WASHINGTON – Four months after the war in Ukraine, countries aligned with Russia are facing mounting economic pain, even as sanctions and energy embargoes have had little impact on the military campaign of Russian President Vladimir V. Putin or his political status in their own country.
US officials have vowed that the Russian financial system would be battered if it attacked Ukraine, and President Biden boasted in March that sanctions “crushed the Russian economy” and that “the ruble has been reduced to rubble”. But Russian oil revenues have set records as crude prices rise. And after a dip in February, the ruble hit its seven-year high against the dollar this week.

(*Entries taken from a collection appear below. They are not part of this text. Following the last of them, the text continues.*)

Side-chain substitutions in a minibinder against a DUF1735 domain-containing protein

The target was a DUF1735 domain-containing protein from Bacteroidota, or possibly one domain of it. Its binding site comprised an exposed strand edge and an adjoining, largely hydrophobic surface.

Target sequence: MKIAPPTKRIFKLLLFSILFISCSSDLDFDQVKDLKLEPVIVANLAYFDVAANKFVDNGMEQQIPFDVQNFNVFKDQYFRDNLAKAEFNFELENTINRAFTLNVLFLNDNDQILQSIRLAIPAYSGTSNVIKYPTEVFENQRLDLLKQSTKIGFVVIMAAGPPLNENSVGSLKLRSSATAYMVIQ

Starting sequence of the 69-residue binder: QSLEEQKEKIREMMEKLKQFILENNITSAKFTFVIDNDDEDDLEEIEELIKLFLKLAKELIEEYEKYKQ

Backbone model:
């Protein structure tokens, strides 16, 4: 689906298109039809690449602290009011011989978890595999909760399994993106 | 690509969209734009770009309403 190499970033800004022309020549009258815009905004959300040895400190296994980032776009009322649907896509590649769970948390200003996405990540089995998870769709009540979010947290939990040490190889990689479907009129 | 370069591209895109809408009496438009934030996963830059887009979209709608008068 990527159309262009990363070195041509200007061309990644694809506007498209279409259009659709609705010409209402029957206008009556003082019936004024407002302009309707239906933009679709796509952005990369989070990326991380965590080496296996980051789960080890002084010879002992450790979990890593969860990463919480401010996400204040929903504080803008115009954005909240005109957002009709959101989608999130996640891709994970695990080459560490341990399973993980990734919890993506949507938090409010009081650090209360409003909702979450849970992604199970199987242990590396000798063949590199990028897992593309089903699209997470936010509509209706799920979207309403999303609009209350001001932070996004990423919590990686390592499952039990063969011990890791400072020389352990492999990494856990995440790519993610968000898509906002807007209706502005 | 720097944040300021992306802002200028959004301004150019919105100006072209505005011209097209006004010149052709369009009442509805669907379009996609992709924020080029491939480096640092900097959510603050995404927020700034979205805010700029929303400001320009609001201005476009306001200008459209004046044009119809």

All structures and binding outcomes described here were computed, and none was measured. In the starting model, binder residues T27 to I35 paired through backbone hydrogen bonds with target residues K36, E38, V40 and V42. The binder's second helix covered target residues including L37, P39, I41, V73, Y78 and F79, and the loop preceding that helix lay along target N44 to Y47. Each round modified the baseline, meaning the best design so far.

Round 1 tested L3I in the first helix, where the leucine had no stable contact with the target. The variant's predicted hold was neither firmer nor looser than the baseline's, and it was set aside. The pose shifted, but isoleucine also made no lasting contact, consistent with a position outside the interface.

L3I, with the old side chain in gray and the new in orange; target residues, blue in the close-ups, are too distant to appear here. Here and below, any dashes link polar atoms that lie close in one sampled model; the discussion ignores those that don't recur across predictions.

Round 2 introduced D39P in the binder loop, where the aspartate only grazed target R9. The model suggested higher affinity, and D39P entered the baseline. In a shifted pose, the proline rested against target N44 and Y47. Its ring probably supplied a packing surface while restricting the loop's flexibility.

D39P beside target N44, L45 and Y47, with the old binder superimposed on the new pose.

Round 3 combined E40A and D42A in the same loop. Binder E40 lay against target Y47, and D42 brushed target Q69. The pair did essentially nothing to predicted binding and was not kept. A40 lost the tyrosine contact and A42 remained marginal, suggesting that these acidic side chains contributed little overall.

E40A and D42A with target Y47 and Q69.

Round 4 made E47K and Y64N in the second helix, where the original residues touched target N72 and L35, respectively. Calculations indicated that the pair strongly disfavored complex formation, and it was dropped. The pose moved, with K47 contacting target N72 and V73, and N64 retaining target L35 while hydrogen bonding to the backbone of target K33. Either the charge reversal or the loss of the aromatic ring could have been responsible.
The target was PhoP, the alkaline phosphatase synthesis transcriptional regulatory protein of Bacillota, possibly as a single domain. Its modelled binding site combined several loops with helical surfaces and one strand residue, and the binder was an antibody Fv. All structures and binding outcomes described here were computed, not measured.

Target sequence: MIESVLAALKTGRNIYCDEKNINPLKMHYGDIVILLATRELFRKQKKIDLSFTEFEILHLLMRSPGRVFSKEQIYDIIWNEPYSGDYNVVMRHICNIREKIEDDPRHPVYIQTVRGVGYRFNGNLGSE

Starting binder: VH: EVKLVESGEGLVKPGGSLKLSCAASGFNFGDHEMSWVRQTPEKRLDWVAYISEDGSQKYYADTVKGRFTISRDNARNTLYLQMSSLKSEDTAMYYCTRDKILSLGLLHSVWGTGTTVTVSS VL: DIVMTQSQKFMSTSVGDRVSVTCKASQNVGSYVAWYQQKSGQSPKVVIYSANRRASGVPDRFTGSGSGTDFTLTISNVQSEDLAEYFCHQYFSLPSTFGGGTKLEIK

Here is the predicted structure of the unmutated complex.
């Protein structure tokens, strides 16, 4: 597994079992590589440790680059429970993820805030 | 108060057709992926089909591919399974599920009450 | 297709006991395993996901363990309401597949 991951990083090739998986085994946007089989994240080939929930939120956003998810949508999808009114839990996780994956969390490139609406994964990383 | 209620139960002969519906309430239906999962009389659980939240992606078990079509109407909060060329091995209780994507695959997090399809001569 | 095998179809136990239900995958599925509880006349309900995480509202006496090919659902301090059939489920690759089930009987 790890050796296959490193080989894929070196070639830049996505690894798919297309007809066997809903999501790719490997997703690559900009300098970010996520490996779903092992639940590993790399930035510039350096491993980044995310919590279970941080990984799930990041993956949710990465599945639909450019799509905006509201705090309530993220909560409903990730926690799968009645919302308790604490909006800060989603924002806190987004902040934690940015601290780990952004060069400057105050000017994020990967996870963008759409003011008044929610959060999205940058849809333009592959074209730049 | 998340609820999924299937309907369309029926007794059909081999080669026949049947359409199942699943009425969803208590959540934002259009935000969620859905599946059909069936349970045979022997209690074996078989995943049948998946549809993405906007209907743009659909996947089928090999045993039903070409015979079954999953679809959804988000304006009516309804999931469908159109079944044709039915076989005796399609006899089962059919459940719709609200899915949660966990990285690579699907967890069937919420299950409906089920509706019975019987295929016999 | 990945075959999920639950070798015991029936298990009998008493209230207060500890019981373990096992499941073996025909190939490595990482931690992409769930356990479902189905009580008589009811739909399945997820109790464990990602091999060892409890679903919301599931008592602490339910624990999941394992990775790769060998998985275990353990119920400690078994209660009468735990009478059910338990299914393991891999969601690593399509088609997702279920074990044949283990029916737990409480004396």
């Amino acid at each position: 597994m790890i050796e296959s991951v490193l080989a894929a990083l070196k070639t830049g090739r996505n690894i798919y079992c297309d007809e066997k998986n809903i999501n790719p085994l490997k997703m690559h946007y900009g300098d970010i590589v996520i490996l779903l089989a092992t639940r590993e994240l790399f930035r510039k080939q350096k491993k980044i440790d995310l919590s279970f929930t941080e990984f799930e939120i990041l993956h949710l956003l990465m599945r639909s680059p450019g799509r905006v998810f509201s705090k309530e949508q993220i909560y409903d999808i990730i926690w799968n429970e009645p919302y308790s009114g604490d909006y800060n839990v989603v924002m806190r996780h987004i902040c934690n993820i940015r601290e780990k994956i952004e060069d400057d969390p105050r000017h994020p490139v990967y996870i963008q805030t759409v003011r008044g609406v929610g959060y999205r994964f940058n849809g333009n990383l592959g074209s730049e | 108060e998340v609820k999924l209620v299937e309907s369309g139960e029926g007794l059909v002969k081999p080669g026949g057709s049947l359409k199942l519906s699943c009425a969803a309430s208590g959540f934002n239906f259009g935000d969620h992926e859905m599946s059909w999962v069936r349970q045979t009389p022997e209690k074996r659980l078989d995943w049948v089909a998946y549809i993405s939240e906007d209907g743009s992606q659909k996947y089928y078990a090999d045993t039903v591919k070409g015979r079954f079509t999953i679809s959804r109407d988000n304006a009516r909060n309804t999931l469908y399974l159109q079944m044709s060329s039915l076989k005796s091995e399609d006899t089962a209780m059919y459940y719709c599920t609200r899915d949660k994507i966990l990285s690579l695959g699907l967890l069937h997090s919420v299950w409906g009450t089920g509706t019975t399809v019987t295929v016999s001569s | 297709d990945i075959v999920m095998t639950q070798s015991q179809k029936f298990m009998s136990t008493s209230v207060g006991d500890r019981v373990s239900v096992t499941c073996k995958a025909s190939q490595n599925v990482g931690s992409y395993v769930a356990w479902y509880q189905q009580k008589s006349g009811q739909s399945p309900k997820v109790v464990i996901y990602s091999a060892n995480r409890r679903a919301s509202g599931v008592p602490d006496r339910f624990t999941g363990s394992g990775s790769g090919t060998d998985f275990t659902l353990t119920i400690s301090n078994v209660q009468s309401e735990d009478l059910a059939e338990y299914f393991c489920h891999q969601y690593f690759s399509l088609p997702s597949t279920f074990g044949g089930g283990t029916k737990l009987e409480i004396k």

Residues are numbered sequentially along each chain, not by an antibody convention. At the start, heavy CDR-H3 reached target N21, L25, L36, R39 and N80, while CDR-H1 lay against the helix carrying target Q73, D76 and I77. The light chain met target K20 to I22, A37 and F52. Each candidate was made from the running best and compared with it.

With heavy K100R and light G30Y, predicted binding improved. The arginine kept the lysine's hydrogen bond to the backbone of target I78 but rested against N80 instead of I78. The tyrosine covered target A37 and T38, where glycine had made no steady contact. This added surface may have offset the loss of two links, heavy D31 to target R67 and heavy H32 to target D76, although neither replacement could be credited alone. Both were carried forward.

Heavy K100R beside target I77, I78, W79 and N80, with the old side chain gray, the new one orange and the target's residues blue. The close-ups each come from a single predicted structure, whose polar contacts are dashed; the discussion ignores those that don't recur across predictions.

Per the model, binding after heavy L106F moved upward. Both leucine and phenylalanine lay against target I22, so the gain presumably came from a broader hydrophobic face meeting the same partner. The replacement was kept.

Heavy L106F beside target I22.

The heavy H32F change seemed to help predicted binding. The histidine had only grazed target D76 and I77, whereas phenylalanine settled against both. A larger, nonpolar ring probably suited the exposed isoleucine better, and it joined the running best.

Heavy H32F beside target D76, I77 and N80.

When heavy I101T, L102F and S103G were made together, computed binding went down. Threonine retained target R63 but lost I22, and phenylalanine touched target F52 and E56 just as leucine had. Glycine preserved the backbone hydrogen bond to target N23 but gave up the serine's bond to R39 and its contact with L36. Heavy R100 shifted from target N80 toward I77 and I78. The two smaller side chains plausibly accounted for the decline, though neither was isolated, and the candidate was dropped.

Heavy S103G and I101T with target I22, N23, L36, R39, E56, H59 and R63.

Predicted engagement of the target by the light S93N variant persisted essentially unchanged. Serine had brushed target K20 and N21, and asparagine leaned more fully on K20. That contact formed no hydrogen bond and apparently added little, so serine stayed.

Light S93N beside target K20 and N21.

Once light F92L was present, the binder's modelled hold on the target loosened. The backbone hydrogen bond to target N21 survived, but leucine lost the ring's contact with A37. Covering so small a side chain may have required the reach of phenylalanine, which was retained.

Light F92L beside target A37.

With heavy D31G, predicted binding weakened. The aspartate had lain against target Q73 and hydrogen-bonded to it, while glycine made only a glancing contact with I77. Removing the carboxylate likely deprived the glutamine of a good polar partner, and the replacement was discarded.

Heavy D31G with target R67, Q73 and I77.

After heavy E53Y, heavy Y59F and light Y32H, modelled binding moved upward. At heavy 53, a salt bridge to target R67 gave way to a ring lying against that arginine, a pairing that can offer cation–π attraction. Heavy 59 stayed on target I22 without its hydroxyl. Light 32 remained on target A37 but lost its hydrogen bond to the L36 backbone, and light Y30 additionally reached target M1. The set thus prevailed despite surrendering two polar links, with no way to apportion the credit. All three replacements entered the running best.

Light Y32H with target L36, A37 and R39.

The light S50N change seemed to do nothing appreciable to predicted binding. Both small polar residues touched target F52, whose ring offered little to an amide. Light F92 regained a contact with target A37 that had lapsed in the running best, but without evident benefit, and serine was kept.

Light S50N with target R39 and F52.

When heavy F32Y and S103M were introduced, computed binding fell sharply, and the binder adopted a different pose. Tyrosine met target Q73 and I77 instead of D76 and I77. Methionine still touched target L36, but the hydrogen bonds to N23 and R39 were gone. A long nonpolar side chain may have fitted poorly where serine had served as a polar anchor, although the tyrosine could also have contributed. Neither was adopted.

Biden officials say the Russian economy is nonetheless experiencing damage that will increase over time, especially as restrictions on technology exports to Russia gradually hinder the growth of its industries, from aerospace to computing. And on Thursday, a White House spokesman said leaders of the Group of 7 Industrial Countries, which will begin meetings in Madrid on Sunday, will discuss new plans to further “tighten” Russia’s economy.
But it’s unclear which side has more time left. The Ukrainian government says as many as 200 of its soldiers are killed every day, and thousands of civilians have died as Russia takes over territory in eastern Ukraine. Mr Putin still has almost dictatorial power, and he is unlikely to conduct serious peace talks with Ukraine as long as his army is making a profit.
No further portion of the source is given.